*What is expected*:
Report each line of the data that has "could" somewhere in it.

(Dataset records)
- - - - - - -
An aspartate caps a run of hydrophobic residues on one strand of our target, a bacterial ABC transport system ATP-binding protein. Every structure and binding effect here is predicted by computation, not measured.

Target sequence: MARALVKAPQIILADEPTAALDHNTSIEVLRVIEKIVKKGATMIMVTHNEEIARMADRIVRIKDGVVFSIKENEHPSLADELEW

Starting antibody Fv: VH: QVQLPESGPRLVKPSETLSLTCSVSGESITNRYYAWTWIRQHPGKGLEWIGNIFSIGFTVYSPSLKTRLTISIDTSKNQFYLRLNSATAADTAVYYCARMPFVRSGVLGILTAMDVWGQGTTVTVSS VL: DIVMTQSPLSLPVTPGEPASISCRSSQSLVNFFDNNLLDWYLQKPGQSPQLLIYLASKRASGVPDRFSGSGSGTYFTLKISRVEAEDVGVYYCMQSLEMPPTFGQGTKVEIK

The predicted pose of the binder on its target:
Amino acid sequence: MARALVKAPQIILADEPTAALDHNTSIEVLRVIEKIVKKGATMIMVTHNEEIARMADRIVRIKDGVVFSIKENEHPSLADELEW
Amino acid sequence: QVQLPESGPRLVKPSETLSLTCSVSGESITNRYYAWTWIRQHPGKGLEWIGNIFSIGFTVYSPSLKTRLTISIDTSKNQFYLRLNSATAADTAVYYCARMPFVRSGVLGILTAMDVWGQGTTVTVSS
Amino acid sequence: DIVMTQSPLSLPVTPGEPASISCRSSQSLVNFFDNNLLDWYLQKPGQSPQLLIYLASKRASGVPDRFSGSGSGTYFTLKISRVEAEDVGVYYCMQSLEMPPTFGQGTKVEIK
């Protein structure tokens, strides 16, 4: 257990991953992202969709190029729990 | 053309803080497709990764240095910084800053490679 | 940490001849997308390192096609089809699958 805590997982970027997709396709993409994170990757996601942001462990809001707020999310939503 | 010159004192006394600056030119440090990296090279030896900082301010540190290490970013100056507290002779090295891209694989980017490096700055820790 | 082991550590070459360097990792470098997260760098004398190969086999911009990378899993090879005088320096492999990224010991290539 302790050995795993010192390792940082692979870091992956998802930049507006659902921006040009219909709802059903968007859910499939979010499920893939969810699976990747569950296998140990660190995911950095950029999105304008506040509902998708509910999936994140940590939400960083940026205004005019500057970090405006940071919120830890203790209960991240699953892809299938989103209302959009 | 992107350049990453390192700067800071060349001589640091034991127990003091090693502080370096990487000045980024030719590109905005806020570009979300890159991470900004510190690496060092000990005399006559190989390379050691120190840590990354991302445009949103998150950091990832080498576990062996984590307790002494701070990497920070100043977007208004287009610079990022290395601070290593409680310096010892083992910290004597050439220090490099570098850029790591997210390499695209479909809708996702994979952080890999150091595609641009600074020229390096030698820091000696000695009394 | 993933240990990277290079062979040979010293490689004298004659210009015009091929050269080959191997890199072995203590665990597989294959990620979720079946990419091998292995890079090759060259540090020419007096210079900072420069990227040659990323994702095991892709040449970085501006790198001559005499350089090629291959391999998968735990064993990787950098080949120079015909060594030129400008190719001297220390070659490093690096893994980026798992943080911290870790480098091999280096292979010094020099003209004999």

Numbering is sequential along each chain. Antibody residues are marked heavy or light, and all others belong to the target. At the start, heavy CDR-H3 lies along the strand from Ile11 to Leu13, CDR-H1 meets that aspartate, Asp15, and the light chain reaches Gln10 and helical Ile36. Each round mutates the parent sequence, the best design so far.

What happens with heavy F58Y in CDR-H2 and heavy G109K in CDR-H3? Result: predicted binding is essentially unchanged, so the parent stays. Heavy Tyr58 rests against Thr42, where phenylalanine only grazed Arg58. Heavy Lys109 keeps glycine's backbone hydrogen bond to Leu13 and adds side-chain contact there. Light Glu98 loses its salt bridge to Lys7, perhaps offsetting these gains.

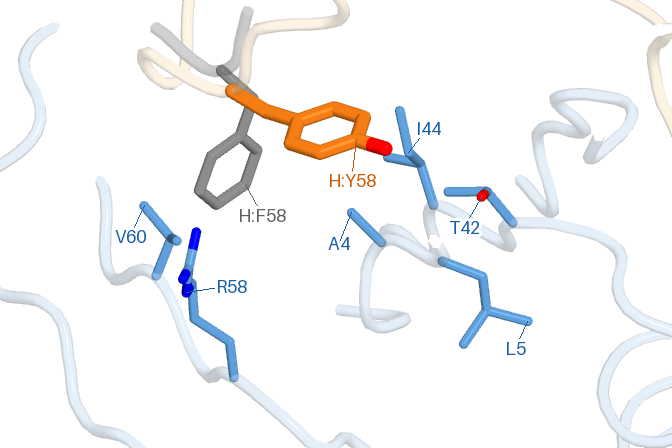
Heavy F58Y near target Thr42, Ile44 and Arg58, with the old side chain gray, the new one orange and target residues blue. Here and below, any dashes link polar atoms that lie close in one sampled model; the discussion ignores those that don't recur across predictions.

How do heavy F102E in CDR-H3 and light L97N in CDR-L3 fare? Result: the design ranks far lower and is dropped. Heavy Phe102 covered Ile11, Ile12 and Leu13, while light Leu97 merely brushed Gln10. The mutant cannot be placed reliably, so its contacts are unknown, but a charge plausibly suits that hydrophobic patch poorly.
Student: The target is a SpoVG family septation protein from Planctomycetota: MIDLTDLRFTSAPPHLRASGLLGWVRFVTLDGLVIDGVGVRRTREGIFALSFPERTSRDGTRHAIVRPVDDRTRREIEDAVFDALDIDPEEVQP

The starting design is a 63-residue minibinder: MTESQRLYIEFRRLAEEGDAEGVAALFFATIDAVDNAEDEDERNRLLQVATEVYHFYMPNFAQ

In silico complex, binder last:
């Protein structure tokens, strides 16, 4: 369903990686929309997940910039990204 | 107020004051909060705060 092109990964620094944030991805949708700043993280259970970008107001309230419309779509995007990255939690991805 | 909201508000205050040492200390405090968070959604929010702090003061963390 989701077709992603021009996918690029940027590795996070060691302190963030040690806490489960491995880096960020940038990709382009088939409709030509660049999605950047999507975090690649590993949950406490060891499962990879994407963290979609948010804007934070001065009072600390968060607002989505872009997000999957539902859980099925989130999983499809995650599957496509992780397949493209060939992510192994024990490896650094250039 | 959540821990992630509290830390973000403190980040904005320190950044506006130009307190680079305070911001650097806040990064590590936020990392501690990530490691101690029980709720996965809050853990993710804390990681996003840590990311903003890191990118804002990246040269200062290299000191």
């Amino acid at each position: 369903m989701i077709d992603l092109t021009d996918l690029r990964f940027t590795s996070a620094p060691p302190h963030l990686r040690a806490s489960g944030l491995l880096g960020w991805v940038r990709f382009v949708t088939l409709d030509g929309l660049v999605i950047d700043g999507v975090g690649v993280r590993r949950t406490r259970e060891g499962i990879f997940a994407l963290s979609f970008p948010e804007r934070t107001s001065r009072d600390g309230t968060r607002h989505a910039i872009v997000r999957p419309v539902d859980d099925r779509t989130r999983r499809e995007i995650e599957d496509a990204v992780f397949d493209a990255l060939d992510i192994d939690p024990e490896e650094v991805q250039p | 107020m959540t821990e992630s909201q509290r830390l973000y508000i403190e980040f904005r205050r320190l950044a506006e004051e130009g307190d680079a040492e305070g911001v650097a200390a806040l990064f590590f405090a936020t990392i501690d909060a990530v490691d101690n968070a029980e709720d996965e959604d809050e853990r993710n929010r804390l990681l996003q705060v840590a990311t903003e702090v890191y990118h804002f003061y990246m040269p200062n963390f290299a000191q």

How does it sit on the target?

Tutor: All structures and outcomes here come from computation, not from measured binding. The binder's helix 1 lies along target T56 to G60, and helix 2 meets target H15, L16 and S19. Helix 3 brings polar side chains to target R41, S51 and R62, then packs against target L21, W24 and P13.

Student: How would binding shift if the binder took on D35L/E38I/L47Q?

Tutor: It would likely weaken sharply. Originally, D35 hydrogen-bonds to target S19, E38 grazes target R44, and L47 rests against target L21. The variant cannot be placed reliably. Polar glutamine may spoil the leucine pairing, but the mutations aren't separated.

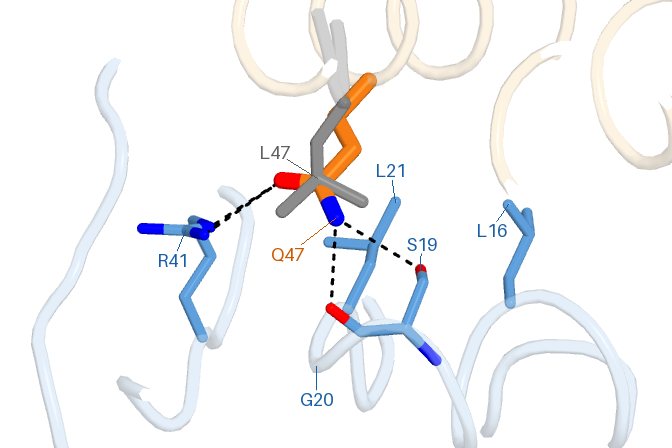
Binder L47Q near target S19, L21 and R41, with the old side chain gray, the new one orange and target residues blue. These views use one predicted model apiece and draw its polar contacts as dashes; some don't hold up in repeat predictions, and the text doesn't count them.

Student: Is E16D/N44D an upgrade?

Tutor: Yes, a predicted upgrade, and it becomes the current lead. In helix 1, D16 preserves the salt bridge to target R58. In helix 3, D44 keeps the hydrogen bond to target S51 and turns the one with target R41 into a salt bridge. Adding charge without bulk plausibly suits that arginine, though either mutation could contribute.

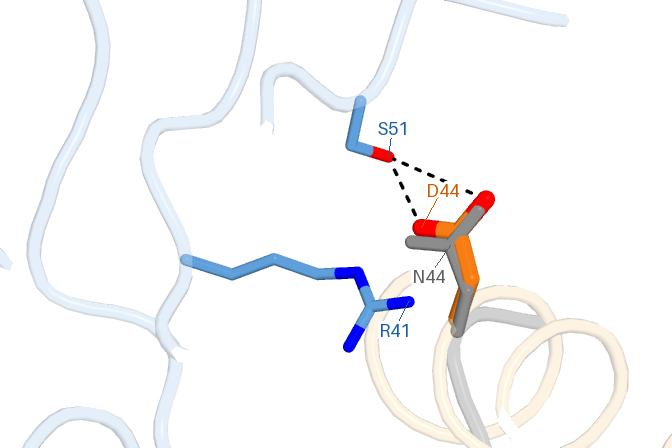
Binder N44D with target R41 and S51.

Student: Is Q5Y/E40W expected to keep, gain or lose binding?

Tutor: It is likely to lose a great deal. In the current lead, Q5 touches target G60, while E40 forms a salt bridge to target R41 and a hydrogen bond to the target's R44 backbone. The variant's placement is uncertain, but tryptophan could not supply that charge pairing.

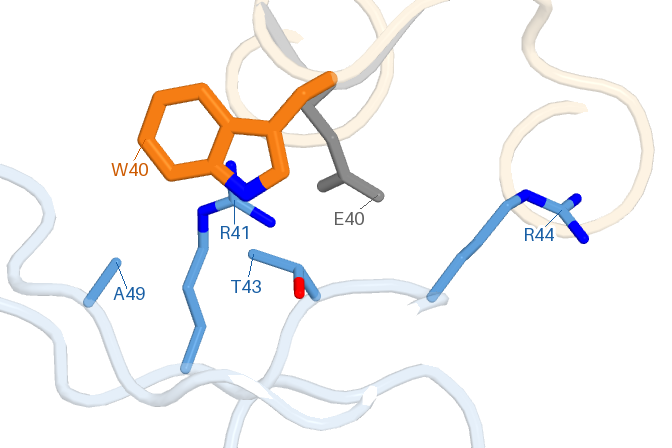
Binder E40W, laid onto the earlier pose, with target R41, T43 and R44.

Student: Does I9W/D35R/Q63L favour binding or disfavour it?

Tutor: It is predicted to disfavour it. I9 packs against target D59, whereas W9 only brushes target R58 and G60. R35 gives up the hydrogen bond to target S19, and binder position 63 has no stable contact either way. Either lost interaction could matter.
- - - - - - -
*Written response*:
Tutor: Yes, a predicted upgrade, and it becomes the current lead. In helix 1, D16 preserves the salt bridge to target R58. In helix 3, D44 keeps the hydrogen bond to target S51 and turns the one with target R41 into a salt bridge. Adding charge without bulk plausibly suits that arginine, though either mutation could contribute.
Tutor: It is likely to lose a great deal. In the current lead, Q5 touches target G60, while E40 forms a salt bridge to target R41 and a hydrogen bond to the target's R44 backbone. The variant's placement is uncertain, but tryptophan could not supply that charge pairing.
Tutor: It is predicted to disfavour it. I9 packs against target D59, whereas W9 only brushes target R58 and G60. R35 gives up the hydrogen bond to target S19, and binder position 63 has no stable contact either way. Either lost interaction could matter.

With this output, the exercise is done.